Pandangan-pandangan di atas menjadi cukup beralasan muncul dengan melihat kecenderungan rendahnya etos kerja birokrat dan profesional kesehatan selama ini.

Sudah saatnya penyelenggaraan kesehatan diprakarsai oleh masyarakat sendiri, sehingga pemaknaan atas hidup sehat menjadi sebuah budaya baru, di mana di dalamnya terbangun kepercayaan, penghargaan atas hak hidup dan menyuburnya norma-norma kemanusiaan lainnya.
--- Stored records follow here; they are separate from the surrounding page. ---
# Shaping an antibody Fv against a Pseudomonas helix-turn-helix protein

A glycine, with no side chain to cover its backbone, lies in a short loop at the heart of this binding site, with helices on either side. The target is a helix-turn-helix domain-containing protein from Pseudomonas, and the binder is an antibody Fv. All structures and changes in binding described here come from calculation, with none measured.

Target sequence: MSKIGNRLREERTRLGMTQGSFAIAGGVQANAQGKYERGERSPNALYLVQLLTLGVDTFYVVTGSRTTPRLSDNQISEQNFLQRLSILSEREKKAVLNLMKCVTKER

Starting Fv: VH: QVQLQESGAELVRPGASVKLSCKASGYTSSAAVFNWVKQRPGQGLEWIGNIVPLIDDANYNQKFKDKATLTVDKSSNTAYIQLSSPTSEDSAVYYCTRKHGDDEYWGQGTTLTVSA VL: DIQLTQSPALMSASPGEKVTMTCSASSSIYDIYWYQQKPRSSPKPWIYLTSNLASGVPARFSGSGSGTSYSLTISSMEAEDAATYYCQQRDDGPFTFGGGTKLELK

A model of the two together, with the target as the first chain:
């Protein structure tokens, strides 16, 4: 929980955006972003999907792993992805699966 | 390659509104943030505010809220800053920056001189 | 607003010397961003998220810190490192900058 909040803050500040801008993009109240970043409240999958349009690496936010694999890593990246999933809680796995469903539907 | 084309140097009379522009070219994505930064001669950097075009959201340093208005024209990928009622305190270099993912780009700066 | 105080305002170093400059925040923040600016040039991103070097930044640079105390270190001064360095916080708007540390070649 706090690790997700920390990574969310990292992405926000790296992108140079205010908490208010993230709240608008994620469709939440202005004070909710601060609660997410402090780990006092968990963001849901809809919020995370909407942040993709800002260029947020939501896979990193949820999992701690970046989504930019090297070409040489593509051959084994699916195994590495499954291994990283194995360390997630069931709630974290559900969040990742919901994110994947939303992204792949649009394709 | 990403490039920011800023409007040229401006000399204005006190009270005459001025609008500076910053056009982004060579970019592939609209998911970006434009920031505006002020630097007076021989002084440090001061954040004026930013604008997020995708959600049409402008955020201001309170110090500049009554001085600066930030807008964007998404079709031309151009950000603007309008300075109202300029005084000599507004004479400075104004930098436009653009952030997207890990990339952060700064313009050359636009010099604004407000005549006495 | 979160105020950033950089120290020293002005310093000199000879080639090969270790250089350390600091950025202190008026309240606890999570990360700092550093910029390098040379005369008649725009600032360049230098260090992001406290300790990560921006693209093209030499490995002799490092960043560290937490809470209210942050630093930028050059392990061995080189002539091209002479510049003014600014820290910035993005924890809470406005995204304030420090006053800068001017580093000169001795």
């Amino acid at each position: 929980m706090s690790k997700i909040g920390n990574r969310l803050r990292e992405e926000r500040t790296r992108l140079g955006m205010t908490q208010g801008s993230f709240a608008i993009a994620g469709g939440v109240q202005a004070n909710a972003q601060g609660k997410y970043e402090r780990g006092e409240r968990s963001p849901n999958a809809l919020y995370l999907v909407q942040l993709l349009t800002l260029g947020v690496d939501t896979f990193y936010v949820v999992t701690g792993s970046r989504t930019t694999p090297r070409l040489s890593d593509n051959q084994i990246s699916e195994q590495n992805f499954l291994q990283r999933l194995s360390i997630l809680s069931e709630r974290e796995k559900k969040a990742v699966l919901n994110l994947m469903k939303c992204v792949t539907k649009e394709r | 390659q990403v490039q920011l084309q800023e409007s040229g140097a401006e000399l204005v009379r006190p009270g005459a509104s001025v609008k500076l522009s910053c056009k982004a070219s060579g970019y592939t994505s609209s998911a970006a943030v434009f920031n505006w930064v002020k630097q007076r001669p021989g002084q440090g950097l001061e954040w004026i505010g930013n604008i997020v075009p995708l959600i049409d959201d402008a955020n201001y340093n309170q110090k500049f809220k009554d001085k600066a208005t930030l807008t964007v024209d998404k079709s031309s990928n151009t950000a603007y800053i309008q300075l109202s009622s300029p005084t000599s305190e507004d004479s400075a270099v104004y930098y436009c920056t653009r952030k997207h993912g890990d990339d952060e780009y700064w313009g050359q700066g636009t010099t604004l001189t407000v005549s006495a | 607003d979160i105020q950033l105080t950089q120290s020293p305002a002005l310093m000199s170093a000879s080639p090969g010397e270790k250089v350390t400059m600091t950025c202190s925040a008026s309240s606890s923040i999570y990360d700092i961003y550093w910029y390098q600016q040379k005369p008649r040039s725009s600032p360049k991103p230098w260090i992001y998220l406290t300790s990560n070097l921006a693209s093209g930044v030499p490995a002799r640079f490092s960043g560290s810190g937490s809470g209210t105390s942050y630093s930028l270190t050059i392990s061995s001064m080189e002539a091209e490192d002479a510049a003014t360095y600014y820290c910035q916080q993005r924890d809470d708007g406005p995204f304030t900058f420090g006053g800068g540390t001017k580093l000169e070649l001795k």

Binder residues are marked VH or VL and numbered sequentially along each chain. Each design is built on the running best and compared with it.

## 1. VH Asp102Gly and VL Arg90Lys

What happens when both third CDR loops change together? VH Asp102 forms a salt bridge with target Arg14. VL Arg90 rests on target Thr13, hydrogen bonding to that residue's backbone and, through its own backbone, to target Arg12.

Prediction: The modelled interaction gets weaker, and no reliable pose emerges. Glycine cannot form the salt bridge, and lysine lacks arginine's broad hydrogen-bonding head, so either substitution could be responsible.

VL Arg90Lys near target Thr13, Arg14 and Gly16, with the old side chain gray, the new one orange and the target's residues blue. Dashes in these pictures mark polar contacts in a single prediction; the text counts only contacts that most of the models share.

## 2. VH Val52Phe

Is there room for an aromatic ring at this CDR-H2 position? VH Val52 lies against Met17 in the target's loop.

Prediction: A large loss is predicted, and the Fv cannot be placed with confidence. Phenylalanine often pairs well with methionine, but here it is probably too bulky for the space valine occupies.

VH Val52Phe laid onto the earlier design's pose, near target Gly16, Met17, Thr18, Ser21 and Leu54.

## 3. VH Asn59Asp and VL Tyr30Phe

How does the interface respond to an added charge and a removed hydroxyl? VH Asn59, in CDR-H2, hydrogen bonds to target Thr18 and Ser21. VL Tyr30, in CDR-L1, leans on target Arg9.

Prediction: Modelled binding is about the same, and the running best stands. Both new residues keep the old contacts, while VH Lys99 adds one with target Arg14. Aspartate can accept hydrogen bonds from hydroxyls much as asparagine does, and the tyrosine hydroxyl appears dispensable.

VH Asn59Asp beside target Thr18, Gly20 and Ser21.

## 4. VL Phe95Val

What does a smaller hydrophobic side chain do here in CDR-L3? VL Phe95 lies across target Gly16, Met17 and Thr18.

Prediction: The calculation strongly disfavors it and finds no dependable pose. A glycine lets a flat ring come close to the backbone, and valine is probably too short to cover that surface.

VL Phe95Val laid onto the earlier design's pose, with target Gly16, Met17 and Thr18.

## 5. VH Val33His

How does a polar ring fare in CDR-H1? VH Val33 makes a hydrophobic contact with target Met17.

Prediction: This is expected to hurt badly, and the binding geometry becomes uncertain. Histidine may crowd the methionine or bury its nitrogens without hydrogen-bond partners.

Model penyelenggaraan kesehatan berbasis pemberdayaan (empowerment) harus disusun secara rasional dengan sedapat mungkin melibatkan semua stakeholder terkait.

Jadi, prioritas pembangunan kesehatan sedapat mungkin lebih diarahkan untuk masyarakat miskin – mereka yang jumlahnya mayoritas dan telah banyak terampas haknya selama ini. Untuk itu, sasaran dari subsidi pemerintah di bidang kesehatan perlu dipertajam dengan jalan antara lain :

  • Pertama, meningkatkan anggaran bagi program-program kesehatan yang banyak berkaitan dengan penduduk miskin. Misalnya program pemberantasan penyakit menular, pelayanan kesehatan ibu dan anak, serta peningkatan gizi masyarakat.
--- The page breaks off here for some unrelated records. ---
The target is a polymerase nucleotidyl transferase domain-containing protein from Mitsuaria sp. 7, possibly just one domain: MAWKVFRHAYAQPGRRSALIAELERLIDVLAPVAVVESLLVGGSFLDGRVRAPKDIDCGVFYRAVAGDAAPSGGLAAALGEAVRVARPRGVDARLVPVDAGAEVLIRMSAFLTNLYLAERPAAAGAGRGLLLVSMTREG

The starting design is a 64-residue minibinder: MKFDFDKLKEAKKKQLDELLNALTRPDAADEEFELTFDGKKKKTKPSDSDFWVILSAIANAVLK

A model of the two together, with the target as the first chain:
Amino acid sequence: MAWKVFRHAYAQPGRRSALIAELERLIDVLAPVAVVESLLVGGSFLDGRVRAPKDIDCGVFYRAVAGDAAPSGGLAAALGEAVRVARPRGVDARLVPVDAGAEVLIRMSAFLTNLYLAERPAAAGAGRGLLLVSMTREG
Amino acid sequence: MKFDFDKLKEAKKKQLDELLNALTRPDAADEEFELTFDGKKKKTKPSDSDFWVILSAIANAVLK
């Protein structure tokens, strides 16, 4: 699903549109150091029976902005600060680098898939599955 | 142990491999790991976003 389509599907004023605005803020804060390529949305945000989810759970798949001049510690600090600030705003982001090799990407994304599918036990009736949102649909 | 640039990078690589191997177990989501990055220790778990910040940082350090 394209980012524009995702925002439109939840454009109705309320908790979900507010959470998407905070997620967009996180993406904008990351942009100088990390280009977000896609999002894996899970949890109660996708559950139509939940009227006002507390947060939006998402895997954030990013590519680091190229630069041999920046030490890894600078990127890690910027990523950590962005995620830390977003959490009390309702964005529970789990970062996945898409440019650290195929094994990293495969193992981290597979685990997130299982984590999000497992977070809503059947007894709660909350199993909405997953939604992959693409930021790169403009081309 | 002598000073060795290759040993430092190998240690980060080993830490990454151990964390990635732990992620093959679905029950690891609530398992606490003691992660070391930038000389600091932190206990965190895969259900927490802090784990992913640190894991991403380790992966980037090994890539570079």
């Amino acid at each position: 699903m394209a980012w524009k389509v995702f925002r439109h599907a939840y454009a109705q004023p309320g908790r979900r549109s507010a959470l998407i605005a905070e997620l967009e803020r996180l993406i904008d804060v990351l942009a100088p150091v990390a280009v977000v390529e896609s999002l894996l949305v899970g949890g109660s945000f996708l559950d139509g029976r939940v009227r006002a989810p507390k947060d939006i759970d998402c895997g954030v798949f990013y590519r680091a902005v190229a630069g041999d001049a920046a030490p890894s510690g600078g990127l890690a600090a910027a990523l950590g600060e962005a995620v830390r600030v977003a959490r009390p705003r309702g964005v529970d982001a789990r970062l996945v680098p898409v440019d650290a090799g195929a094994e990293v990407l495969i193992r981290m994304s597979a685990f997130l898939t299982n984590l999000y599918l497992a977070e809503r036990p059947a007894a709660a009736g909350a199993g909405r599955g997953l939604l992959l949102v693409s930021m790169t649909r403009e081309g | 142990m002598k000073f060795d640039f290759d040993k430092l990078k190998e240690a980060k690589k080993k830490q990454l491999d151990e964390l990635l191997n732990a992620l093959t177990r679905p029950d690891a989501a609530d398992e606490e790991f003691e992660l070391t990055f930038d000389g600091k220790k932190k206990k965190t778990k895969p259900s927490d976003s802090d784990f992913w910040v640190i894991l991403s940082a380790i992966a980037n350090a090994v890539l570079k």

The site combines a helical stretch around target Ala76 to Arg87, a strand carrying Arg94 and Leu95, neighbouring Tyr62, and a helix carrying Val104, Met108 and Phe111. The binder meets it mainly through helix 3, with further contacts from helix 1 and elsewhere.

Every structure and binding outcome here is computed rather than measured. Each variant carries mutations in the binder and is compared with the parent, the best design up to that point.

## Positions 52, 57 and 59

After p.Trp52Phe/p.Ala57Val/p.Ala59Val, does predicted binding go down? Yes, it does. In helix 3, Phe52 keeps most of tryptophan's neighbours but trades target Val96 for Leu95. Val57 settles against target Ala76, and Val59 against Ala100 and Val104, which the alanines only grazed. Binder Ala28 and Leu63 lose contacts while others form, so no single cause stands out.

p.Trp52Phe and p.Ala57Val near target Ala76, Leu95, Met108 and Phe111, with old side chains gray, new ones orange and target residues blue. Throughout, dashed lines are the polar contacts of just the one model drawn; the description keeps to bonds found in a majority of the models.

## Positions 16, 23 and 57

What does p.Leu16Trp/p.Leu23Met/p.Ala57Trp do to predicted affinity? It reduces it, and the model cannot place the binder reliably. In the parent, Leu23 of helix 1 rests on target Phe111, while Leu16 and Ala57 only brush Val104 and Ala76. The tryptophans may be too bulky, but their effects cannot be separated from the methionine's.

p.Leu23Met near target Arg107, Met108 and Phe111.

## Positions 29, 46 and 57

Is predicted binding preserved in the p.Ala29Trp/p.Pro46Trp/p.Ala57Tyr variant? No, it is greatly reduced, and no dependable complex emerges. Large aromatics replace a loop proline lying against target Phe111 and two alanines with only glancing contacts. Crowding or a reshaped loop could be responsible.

  • Kedua, meningkatkan subsidi bagi sarana pelayanan kesehatan yang banyak melayani penduduk miskin, yaitu Puskesmas dan Puskesmas Pembantu, ruang rawat inap kelas III di rumah sakit. Untuk itu, subsidi bantuan biaya operasional rumah sakit perlu ditingkatkan untuk menghindari praktik eksploitasi dan ‘pemalakan’ pasien miskin atas nama biaya perawatan.
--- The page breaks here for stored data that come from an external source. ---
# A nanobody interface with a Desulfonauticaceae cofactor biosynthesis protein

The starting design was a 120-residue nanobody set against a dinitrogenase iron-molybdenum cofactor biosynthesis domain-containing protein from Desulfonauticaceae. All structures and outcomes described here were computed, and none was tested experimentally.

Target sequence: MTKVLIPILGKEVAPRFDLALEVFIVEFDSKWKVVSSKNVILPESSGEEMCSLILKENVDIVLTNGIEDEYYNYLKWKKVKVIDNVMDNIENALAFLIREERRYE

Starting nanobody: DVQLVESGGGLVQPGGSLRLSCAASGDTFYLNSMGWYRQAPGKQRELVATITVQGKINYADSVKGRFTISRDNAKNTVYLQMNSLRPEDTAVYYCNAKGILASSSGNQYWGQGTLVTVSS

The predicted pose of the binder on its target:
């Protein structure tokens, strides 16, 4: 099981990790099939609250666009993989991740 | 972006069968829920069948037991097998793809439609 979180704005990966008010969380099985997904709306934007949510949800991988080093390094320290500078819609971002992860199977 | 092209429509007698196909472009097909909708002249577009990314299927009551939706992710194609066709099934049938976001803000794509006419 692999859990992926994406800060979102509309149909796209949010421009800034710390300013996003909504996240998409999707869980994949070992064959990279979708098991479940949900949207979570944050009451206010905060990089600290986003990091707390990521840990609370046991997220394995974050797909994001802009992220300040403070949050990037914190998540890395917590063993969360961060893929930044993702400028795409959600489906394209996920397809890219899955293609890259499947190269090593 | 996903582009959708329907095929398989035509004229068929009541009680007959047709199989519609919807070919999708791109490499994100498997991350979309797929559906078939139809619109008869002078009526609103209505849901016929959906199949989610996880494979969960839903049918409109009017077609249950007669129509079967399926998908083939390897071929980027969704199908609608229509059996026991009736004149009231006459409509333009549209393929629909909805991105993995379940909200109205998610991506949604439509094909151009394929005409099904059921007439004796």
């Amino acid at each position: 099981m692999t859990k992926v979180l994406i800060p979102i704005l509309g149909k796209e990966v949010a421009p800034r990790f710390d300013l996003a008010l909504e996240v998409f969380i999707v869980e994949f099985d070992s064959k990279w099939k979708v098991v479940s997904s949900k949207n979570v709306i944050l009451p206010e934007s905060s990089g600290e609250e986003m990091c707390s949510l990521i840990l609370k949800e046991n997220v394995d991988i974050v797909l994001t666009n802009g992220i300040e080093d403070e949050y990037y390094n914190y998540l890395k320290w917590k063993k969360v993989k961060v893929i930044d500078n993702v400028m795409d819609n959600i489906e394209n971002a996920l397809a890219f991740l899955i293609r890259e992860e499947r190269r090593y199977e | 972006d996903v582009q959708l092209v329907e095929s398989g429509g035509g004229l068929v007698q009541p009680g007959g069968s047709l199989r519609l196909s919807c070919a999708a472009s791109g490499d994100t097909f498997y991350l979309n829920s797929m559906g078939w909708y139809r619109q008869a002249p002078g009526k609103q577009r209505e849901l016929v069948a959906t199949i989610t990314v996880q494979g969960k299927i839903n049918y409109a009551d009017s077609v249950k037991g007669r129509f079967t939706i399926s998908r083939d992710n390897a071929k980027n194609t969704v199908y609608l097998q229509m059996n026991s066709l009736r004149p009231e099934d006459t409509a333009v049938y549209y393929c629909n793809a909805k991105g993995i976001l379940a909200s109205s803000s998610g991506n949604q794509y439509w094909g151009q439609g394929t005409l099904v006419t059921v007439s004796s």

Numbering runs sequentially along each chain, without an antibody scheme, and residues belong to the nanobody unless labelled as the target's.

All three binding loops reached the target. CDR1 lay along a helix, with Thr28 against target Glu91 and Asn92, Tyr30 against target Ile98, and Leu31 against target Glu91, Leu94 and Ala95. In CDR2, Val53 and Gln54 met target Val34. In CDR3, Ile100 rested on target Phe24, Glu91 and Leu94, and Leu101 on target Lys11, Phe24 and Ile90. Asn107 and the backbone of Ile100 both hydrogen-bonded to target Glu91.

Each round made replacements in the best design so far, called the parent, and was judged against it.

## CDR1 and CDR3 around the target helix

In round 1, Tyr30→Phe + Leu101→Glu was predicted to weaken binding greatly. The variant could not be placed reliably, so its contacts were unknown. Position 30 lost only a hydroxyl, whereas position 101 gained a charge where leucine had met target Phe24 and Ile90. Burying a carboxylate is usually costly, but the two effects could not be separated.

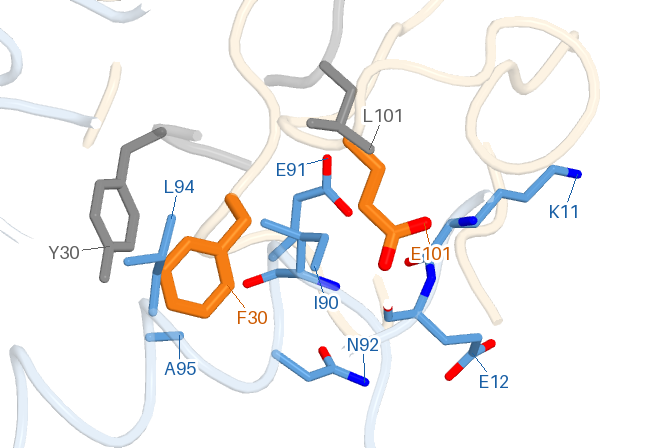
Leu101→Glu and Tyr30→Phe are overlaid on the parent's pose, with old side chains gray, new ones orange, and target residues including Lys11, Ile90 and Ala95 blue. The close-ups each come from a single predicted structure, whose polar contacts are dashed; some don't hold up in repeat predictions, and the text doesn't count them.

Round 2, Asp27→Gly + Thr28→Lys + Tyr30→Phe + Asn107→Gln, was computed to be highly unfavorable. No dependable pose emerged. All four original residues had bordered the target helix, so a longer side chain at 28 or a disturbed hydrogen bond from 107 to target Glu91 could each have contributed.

  • Ketiga, mengurangi anggaran bagi program yang secara tidak langsung membantu masyarakat miskin mengatasi masalah kesehatannya. Contohnya adalah pengadaan alat kedokteran canggih, program kesehatan olahraga dan lain sebagainya.
  • Keempat, mengurangi subsidi pemerintah kepada sarana pelayanan kesehatan yang jarang dimanfaatkan oleh masyarakat miskin, misalnya pembangunan rumah sakit-rumah sakit stroke.